治療:ペニシリン系抗菌薬が第一選択薬であるがPRSPが増加している。1985年頃から肺炎球菌に占めるPRSPの割合が増加し、2009年には63%に達した。また、88%の肺炎球菌がマクロライド系抗菌薬に対しても耐性である。しかしながら、ペニシリン非感性株による市中肺炎、非髄膜炎症例に対しては高用量のペニシリンを含むβラクタム系抗菌薬の投与が有効である。ペニシリン耐性株による髄膜炎に対しては高用量のβラクタム系抗菌薬とバンコマイシンの併用が推奨される。

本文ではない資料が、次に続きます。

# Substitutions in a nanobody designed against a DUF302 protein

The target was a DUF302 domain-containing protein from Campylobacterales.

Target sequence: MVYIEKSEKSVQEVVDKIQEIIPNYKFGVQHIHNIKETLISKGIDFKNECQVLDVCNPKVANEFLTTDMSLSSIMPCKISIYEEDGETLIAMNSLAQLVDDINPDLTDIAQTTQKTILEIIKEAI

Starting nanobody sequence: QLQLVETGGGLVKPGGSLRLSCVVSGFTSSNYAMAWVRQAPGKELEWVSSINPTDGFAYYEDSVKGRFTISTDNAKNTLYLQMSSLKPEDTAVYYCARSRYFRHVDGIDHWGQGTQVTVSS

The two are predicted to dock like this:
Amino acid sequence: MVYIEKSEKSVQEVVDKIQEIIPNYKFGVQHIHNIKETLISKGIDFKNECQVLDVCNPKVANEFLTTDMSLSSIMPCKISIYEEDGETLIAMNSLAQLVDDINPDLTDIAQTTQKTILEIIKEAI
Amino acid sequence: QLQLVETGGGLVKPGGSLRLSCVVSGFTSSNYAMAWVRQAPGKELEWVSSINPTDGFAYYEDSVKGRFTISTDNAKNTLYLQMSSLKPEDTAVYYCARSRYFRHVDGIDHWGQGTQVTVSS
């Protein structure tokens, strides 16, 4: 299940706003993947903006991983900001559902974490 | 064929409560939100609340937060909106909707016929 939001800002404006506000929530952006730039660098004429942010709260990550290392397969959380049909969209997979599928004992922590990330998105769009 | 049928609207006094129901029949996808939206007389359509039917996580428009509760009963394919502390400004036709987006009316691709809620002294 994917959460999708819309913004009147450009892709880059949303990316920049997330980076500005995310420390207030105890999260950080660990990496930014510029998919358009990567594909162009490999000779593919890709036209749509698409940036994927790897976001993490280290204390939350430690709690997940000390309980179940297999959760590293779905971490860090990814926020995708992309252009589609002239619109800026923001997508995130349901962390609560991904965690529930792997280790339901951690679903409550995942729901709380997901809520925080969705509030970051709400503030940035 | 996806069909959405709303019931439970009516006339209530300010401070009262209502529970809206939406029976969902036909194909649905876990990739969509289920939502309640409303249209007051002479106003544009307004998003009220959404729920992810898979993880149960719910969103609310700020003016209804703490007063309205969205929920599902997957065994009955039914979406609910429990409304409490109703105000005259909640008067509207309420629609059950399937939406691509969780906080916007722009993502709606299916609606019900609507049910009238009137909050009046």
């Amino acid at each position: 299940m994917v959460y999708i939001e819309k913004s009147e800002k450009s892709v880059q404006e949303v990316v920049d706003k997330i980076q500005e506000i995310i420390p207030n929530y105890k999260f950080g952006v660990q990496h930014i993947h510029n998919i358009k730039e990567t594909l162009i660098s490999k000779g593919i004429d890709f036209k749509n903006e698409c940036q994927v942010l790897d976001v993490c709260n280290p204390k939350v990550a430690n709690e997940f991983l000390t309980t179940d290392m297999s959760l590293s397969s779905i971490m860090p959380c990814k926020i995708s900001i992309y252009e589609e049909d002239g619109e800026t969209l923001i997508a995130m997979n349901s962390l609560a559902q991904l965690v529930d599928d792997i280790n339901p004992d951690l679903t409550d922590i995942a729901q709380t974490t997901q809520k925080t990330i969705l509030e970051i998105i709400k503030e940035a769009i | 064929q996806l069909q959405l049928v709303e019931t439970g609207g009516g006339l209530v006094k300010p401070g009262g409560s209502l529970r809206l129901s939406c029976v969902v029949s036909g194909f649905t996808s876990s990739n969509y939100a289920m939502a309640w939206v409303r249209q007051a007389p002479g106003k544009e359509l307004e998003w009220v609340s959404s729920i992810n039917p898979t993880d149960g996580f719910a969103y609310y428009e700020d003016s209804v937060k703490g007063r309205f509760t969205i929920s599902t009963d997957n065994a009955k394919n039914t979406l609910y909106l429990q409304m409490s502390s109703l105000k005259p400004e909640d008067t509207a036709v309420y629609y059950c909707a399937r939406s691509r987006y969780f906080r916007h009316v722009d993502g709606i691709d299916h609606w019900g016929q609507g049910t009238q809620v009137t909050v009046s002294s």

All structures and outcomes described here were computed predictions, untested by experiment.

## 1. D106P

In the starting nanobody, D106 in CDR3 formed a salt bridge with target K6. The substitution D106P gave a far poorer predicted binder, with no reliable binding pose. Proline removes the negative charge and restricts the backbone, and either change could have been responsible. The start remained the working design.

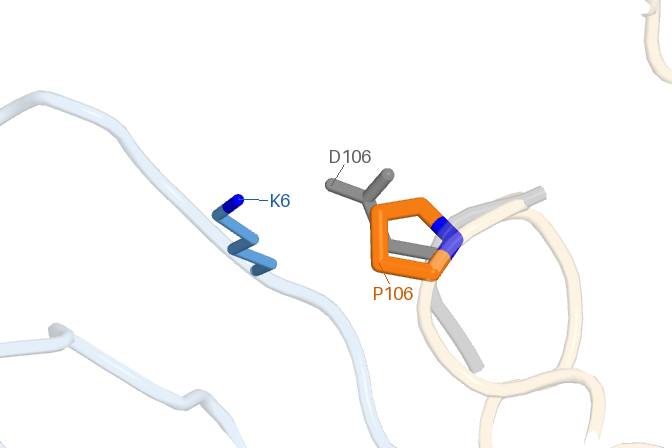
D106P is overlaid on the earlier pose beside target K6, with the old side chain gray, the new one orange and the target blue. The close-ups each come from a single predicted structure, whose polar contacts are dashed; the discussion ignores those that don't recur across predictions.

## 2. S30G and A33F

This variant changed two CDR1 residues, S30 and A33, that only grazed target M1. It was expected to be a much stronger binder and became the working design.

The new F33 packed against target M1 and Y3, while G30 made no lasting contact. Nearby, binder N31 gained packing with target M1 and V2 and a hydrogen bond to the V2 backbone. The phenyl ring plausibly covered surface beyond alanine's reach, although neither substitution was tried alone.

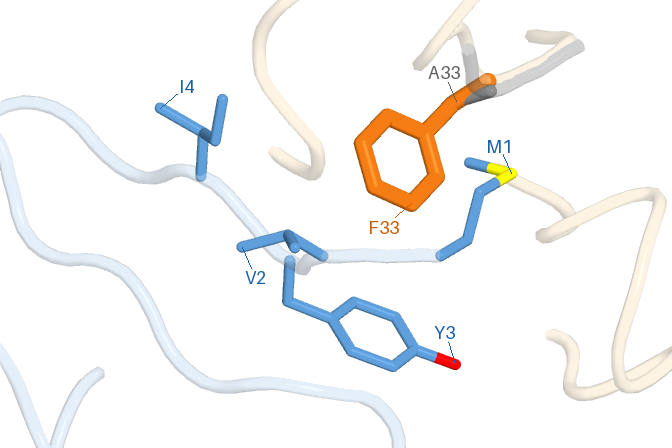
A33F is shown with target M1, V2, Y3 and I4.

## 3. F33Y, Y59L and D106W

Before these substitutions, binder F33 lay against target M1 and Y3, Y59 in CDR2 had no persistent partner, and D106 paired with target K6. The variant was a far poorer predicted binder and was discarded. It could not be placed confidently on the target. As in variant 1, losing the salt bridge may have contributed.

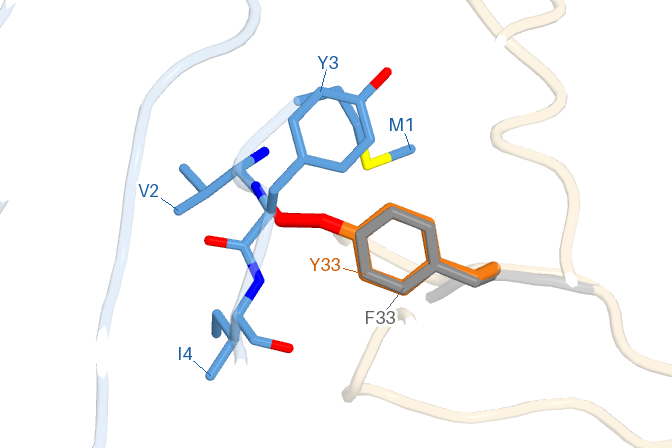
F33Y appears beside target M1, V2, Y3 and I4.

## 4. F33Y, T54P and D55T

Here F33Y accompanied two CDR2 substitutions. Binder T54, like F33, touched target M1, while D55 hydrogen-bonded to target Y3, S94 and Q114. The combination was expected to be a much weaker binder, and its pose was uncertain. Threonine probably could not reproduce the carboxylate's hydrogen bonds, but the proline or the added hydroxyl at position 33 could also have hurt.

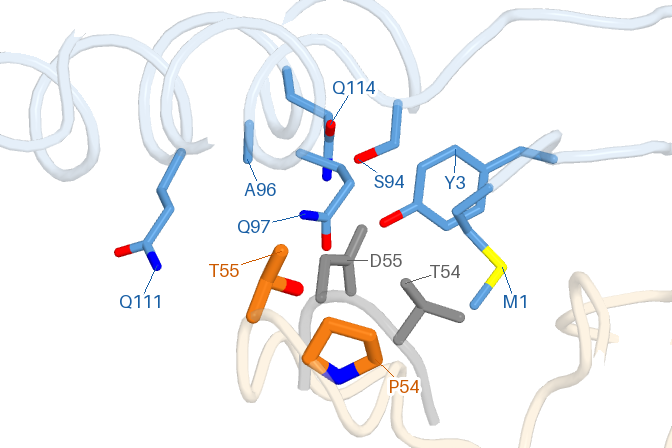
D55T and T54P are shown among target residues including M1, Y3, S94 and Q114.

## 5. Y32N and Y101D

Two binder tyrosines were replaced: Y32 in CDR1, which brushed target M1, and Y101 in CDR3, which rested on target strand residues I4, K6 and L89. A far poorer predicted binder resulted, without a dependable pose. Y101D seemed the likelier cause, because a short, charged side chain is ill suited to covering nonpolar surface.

今後の対策:2013年3月にPCV7、インフルエンザ菌b型(Hib)、子宮頸がん(HPV)ワクチンを定期接種の対象とする予防接種法改正案が国会に提出された。ワクチン導入による発生動向の変化を把握するため、2013年4月1日から、「侵襲性肺炎球菌感染症」と「侵襲性インフルエンザ菌感染症」が5類全数把握疾患に追加される。なお、5類全数把握疾患の「髄膜炎菌性髄膜炎」も同じく「侵襲性髄膜炎菌感染症」として敗血症を含めて届出の対象が拡大される。医療機関、保健所、地方衛生研究所、および国立感染症研究所による血清型を含めた肺炎球菌の病原体サーベイランスを強化する必要がある。